▶ **Task requirements**:
Without adding or dropping anything, copy the entries below.

[Stored records]
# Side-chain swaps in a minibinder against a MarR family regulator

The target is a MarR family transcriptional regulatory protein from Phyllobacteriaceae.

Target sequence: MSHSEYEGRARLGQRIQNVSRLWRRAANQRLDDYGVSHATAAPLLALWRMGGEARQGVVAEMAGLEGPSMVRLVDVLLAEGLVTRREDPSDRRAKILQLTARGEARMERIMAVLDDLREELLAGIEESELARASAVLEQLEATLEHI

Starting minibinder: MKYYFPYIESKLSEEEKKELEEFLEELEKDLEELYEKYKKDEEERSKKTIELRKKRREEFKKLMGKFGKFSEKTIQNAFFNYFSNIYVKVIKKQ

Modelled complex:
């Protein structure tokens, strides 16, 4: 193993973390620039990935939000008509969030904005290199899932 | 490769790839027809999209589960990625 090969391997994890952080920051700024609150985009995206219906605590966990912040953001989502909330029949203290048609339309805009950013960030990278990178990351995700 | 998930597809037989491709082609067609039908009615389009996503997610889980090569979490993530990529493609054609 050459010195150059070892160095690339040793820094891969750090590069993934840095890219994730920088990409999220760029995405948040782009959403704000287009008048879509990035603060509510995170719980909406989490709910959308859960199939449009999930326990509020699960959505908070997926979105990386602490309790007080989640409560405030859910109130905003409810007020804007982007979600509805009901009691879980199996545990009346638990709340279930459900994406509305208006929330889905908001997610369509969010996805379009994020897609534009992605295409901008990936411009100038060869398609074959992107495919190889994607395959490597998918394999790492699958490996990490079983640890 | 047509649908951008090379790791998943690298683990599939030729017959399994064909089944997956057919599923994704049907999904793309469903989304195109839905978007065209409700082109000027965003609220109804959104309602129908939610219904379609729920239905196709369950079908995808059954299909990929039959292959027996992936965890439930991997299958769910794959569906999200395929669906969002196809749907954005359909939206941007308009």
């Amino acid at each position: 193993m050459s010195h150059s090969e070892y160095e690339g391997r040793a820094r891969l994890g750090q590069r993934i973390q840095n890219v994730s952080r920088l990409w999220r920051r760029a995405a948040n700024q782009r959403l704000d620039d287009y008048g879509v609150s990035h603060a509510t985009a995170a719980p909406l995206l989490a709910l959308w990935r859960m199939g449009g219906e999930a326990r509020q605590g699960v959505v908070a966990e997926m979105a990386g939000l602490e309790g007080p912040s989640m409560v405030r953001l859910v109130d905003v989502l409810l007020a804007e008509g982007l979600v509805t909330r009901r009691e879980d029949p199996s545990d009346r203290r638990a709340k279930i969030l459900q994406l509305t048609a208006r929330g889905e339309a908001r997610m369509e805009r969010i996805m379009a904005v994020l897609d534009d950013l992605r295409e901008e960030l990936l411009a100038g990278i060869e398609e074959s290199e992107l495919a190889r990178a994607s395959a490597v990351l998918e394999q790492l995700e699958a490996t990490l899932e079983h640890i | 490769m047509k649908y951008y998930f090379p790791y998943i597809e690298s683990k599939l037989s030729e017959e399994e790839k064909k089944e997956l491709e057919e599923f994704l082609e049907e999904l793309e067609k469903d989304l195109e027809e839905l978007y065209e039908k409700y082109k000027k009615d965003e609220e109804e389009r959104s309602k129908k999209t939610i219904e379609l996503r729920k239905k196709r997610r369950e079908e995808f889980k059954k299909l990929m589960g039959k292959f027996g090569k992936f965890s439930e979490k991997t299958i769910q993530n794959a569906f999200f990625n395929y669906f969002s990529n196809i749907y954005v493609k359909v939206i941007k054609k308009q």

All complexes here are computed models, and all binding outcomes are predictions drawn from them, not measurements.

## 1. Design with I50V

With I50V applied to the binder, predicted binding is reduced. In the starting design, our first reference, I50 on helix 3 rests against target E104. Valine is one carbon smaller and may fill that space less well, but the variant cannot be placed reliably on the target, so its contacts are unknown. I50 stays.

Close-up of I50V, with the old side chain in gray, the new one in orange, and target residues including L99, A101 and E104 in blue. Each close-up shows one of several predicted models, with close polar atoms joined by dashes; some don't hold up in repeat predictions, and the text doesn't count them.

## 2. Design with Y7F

▶ **Exercise response**:
# Side-chain swaps in a minibinder against a MarR family regulator

The target is a MarR family transcriptional regulatory protein from Phyllobacteriaceae.

Target sequence: MSHSEYEGRARLGQRIQNVSRLWRRAANQRLDDYGVSHATAAPLLALWRMGGEARQGVVAEMAGLEGPSMVRLVDVLLAEGLVTRREDPSDRRAKILQLTARGEARMERIMAVLDDLREELLAGIEESELARASAVLEQLEATLEHI

Starting minibinder: MKYYFPYIESKLSEEEKKELEEFLEELEKDLEELYEKYKKDEEERSKKTIELRKKRREEFKKLMGKFGKFSEKTIQNAFFNYFSNIYVKVIKKQ

Modelled complex:
């Protein structure tokens, strides 16, 4: 193993973390620039990935939000008509969030904005290199899932 | 490769790839027809999209589960990625 090969391997994890952080920051700024609150985009995206219906605590966990912040953001989502909330029949203290048609339309805009950013960030990278990178990351995700 | 998930597809037989491709082609067609039908009615389009996503997610889980090569979490993530990529493609054609 050459010195150059070892160095690339040793820094891969750090590069993934840095890219994730920088990409999220760029995405948040782009959403704000287009008048879509990035603060509510995170719980909406989490709910959308859960199939449009999930326990509020699960959505908070997926979105990386602490309790007080989640409560405030859910109130905003409810007020804007982007979600509805009901009691879980199996545990009346638990709340279930459900994406509305208006929330889905908001997610369509969010996805379009994020897609534009992605295409901008990936411009100038060869398609074959992107495919190889994607395959490597998918394999790492699958490996990490079983640890 | 047509649908951008090379790791998943690298683990599939030729017959399994064909089944997956057919599923994704049907999904793309469903989304195109839905978007065209409700082109000027965003609220109804959104309602129908939610219904379609729920239905196709369950079908995808059954299909990929039959292959027996992936965890439930991997299958769910794959569906999200395929669906969002196809749907954005359909939206941007308009």
């Amino acid at each position: 193993m050459s010195h150059s090969e070892y160095e690339g391997r040793a820094r891969l994890g750090q590069r993934i973390q840095n890219v994730s952080r920088l990409w999220r920051r760029a995405a948040n700024q782009r959403l704000d620039d287009y008048g879509v609150s990035h603060a509510t985009a995170a719980p909406l995206l989490a709910l959308w990935r859960m199939g449009g219906e999930a326990r509020q605590g699960v959505v908070a966990e997926m979105a990386g939000l602490e309790g007080p912040s989640m409560v405030r953001l859910v109130d905003v989502l409810l007020a804007e008509g982007l979600v509805t909330r009901r009691e879980d029949p199996s545990d009346r203290r638990a709340k279930i969030l459900q994406l509305t048609a208006r929330g889905e339309a908001r997610m369509e805009r969010i996805m379009a904005v994020l897609d534009d950013l992605r295409e901008e960030l990936l411009a100038g990278i060869e398609e074959s290199e992107l495919a190889r990178a994607s395959a490597v990351l998918e394999q790492l995700e699958a490996t990490l899932e079983h640890i | 490769m047509k649908y951008y998930f090379p790791y998943i597809e690298s683990k599939l037989s030729e017959e399994e790839k064909k089944e997956l491709e057919e599923f994704l082609e049907e999904l793309e067609k469903d989304l195109e027809e839905l978007y065209e039908k409700y082109k000027k009615d965003e609220e109804e389009r959104s309602k129908k999209t939610i219904e379609l996503r729920k239905k196709r997610r369950e079908e995808f889980k059954k299909l990929m589960g039959k292959f027996g090569k992936f965890s439930e979490k991997t299958i769910q993530n794959a569906f999200f990625n395929y669906f969002s990529n196809i749907y954005v493609k359909v939206i941007k054609k308009q």

All complexes here are computed models, and all binding outcomes are predictions drawn from them, not measurements.

## 1. Design with I50V

With I50V applied to the binder, predicted binding is reduced. In the starting design, our first reference, I50 on helix 3 rests against target E104. Valine is one carbon smaller and may fill that space less well, but the variant cannot be placed reliably on the target, so its contacts are unknown. I50 stays.

Close-up of I50V, with the old side chain in gray, the new one in orange, and target residues including L99, A101 and E104 in blue. Each close-up shows one of several predicted models, with close polar atoms joined by dashes; some don't hold up in repeat predictions, and the text doesn't count them.

## 2. Design with Y7F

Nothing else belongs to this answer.